### THE TASK
A verbatim transcription of every record below is required.
DATA FOR THIS TASK: Begin
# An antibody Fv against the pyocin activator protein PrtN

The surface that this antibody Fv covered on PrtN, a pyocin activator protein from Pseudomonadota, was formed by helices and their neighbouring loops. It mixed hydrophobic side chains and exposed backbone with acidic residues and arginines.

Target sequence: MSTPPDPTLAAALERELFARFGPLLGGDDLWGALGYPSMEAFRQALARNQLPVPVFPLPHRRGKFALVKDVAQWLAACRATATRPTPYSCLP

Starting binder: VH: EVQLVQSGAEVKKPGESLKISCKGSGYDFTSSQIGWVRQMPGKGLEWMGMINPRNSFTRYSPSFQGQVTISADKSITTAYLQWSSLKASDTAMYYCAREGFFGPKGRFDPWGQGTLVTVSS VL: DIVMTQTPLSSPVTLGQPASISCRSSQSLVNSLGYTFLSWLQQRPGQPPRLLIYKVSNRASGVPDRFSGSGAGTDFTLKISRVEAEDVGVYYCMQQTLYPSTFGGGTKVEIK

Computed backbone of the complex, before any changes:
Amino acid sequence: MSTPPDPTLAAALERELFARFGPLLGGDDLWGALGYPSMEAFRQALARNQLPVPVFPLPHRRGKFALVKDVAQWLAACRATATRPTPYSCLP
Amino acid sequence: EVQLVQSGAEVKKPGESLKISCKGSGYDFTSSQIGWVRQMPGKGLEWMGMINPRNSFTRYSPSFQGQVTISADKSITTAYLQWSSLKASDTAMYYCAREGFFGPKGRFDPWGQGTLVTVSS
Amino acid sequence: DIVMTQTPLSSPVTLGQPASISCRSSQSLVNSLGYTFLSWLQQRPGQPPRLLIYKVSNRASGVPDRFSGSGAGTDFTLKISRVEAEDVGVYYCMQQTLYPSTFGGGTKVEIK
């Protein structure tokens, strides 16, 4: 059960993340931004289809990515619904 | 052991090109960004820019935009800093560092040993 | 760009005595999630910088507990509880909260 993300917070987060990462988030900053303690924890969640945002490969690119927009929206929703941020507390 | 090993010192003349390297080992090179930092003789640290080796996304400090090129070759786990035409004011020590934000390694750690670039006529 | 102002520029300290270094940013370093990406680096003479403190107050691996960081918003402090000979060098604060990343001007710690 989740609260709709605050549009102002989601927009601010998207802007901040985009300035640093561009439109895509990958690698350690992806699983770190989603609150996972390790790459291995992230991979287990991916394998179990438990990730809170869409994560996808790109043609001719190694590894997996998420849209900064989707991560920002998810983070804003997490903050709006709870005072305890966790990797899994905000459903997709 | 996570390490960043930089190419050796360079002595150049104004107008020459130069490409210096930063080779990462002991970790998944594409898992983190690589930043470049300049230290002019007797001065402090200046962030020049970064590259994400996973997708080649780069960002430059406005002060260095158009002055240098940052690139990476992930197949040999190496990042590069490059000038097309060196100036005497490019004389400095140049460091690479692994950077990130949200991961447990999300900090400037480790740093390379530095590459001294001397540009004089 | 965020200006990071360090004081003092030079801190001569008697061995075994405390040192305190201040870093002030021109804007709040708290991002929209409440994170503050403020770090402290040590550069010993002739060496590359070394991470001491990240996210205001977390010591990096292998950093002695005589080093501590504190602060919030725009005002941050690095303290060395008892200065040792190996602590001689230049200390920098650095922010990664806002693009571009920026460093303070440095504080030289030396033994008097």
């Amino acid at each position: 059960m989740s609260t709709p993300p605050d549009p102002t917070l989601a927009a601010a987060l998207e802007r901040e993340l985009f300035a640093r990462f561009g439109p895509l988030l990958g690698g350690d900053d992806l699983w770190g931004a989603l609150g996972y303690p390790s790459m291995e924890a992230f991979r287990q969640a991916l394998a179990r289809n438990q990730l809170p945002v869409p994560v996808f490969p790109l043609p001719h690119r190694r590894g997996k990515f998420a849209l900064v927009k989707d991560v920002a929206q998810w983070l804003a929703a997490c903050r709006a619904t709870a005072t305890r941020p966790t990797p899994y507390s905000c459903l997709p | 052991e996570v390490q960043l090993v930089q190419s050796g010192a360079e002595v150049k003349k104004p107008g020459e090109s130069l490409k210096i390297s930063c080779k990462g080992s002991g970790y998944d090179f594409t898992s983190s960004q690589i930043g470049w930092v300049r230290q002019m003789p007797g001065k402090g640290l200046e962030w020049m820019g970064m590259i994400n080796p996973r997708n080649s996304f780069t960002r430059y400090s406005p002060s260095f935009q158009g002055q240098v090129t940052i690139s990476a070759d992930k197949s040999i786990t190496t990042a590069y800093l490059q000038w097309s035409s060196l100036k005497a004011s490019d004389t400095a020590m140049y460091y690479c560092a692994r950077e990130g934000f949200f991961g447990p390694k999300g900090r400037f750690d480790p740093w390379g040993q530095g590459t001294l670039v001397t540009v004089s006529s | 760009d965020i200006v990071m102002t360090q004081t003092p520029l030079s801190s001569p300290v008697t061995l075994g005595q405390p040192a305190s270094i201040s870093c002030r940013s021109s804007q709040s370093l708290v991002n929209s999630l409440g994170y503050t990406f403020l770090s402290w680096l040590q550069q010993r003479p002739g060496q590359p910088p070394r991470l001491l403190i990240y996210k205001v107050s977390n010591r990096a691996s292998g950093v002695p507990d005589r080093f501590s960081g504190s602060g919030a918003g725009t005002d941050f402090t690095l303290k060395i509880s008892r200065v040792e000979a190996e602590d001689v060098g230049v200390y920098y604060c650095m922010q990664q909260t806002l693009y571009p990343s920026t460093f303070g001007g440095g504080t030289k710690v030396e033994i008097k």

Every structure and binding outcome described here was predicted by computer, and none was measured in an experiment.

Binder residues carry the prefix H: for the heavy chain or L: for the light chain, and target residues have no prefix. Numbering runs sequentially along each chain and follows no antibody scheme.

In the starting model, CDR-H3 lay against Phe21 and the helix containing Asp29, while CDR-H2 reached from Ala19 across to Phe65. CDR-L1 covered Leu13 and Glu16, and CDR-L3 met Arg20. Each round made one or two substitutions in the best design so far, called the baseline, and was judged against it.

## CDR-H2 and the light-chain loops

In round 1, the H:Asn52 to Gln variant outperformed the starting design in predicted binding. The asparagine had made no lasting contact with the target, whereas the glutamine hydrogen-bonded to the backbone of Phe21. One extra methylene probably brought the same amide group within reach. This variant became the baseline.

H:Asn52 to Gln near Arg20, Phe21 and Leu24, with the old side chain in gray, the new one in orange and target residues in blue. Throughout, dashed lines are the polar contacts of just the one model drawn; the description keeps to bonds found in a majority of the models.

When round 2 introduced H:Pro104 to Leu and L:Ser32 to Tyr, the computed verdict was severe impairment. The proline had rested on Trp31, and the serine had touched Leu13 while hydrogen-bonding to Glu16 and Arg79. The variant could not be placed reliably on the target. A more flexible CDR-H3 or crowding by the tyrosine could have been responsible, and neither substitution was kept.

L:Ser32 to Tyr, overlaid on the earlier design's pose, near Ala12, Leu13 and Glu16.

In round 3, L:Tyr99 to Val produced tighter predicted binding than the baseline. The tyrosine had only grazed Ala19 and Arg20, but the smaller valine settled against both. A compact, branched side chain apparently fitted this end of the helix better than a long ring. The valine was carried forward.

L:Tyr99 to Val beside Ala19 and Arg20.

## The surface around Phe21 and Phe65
DATA FOR THIS TASK: End
### REPLY TO THE TASK
# An antibody Fv against the pyocin activator protein PrtN

The surface that this antibody Fv covered on PrtN, a pyocin activator protein from Pseudomonadota, was formed by helices and their neighbouring loops. It mixed hydrophobic side chains and exposed backbone with acidic residues and arginines.

Target sequence: MSTPPDPTLAAALERELFARFGPLLGGDDLWGALGYPSMEAFRQALARNQLPVPVFPLPHRRGKFALVKDVAQWLAACRATATRPTPYSCLP

Starting binder: VH: EVQLVQSGAEVKKPGESLKISCKGSGYDFTSSQIGWVRQMPGKGLEWMGMINPRNSFTRYSPSFQGQVTISADKSITTAYLQWSSLKASDTAMYYCAREGFFGPKGRFDPWGQGTLVTVSS VL: DIVMTQTPLSSPVTLGQPASISCRSSQSLVNSLGYTFLSWLQQRPGQPPRLLIYKVSNRASGVPDRFSGSGAGTDFTLKISRVEAEDVGVYYCMQQTLYPSTFGGGTKVEIK

Computed backbone of the complex, before any changes:
Amino acid sequence: MSTPPDPTLAAALERELFARFGPLLGGDDLWGALGYPSMEAFRQALARNQLPVPVFPLPHRRGKFALVKDVAQWLAACRATATRPTPYSCLP
Amino acid sequence: EVQLVQSGAEVKKPGESLKISCKGSGYDFTSSQIGWVRQMPGKGLEWMGMINPRNSFTRYSPSFQGQVTISADKSITTAYLQWSSLKASDTAMYYCAREGFFGPKGRFDPWGQGTLVTVSS
Amino acid sequence: DIVMTQTPLSSPVTLGQPASISCRSSQSLVNSLGYTFLSWLQQRPGQPPRLLIYKVSNRASGVPDRFSGSGAGTDFTLKISRVEAEDVGVYYCMQQTLYPSTFGGGTKVEIK
């Protein structure tokens, strides 16, 4: 059960993340931004289809990515619904 | 052991090109960004820019935009800093560092040993 | 760009005595999630910088507990509880909260 993300917070987060990462988030900053303690924890969640945002490969690119927009929206929703941020507390 | 090993010192003349390297080992090179930092003789640290080796996304400090090129070759786990035409004011020590934000390694750690670039006529 | 102002520029300290270094940013370093990406680096003479403190107050691996960081918003402090000979060098604060990343001007710690 989740609260709709605050549009102002989601927009601010998207802007901040985009300035640093561009439109895509990958690698350690992806699983770190989603609150996972390790790459291995992230991979287990991916394998179990438990990730809170869409994560996808790109043609001719190694590894997996998420849209900064989707991560920002998810983070804003997490903050709006709870005072305890966790990797899994905000459903997709 | 996570390490960043930089190419050796360079002595150049104004107008020459130069490409210096930063080779990462002991970790998944594409898992983190690589930043470049300049230290002019007797001065402090200046962030020049970064590259994400996973997708080649780069960002430059406005002060260095158009002055240098940052690139990476992930197949040999190496990042590069490059000038097309060196100036005497490019004389400095140049460091690479692994950077990130949200991961447990999300900090400037480790740093390379530095590459001294001397540009004089 | 965020200006990071360090004081003092030079801190001569008697061995075994405390040192305190201040870093002030021109804007709040708290991002929209409440994170503050403020770090402290040590550069010993002739060496590359070394991470001491990240996210205001977390010591990096292998950093002695005589080093501590504190602060919030725009005002941050690095303290060395008892200065040792190996602590001689230049200390920098650095922010990664806002693009571009920026460093303070440095504080030289030396033994008097």
């Amino acid at each position: 059960m989740s609260t709709p993300p605050d549009p102002t917070l989601a927009a601010a987060l998207e802007r901040e993340l985009f300035a640093r990462f561009g439109p895509l988030l990958g690698g350690d900053d992806l699983w770190g931004a989603l609150g996972y303690p390790s790459m291995e924890a992230f991979r287990q969640a991916l394998a179990r289809n438990q990730l809170p945002v869409p994560v996808f490969p790109l043609p001719h690119r190694r590894g997996k990515f998420a849209l900064v927009k989707d991560v920002a929206q998810w983070l804003a929703a997490c903050r709006a619904t709870a005072t305890r941020p966790t990797p899994y507390s905000c459903l997709p | 052991e996570v390490q960043l090993v930089q190419s050796g010192a360079e002595v150049k003349k104004p107008g020459e090109s130069l490409k210096i390297s930063c080779k990462g080992s002991g970790y998944d090179f594409t898992s983190s960004q690589i930043g470049w930092v300049r230290q002019m003789p007797g001065k402090g640290l200046e962030w020049m820019g970064m590259i994400n080796p996973r997708n080649s996304f780069t960002r430059y400090s406005p002060s260095f935009q158009g002055q240098v090129t940052i690139s990476a070759d992930k197949s040999i786990t190496t990042a590069y800093l490059q000038w097309s035409s060196l100036k005497a004011s490019d004389t400095a020590m140049y460091y690479c560092a692994r950077e990130g934000f949200f991961g447990p390694k999300g900090r400037f750690d480790p740093w390379g040993q530095g590459t001294l670039v001397t540009v004089s006529s | 760009d965020i200006v990071m102002t360090q004081t003092p520029l030079s801190s001569p300290v008697t061995l075994g005595q405390p040192a305190s270094i201040s870093c002030r940013s021109s804007q709040s370093l708290v991002n929209s999630l409440g994170y503050t990406f403020l770090s402290w680096l040590q550069q010993r003479p002739g060496q590359p910088p070394r991470l001491l403190i990240y996210k205001v107050s977390n010591r990096a691996s292998g950093v002695p507990d005589r080093f501590s960081g504190s602060g919030a918003g725009t005002d941050f402090t690095l303290k060395i509880s008892r200065v040792e000979a190996e602590d001689v060098g230049v200390y920098y604060c650095m922010q990664q909260t806002l693009y571009p990343s920026t460093f303070g001007g440095g504080t030289k710690v030396e033994i008097k």

Every structure and binding outcome described here was predicted by computer, and none was measured in an experiment.

Binder residues carry the prefix H: for the heavy chain or L: for the light chain, and target residues have no prefix. Numbering runs sequentially along each chain and follows no antibody scheme.

In the starting model, CDR-H3 lay against Phe21 and the helix containing Asp29, while CDR-H2 reached from Ala19 across to Phe65. CDR-L1 covered Leu13 and Glu16, and CDR-L3 met Arg20. Each round made one or two substitutions in the best design so far, called the baseline, and was judged against it.

## CDR-H2 and the light-chain loops

In round 1, the H:Asn52 to Gln variant outperformed the starting design in predicted binding. The asparagine had made no lasting contact with the target, whereas the glutamine hydrogen-bonded to the backbone of Phe21. One extra methylene probably brought the same amide group within reach. This variant became the baseline.

H:Asn52 to Gln near Arg20, Phe21 and Leu24, with the old side chain in gray, the new one in orange and target residues in blue. Throughout, dashed lines are the polar contacts of just the one model drawn; the description keeps to bonds found in a majority of the models.

When round 2 introduced H:Pro104 to Leu and L:Ser32 to Tyr, the computed verdict was severe impairment. The proline had rested on Trp31, and the serine had touched Leu13 while hydrogen-bonding to Glu16 and Arg79. The variant could not be placed reliably on the target. A more flexible CDR-H3 or crowding by the tyrosine could have been responsible, and neither substitution was kept.

L:Ser32 to Tyr, overlaid on the earlier design's pose, near Ala12, Leu13 and Glu16.

In round 3, L:Tyr99 to Val produced tighter predicted binding than the baseline. The tyrosine had only grazed Ala19 and Arg20, but the smaller valine settled against both. A compact, branched side chain apparently fitted this end of the helix better than a long ring. The valine was carried forward.

L:Tyr99 to Val beside Ala19 and Arg20.

## The surface around Phe21 and Phe65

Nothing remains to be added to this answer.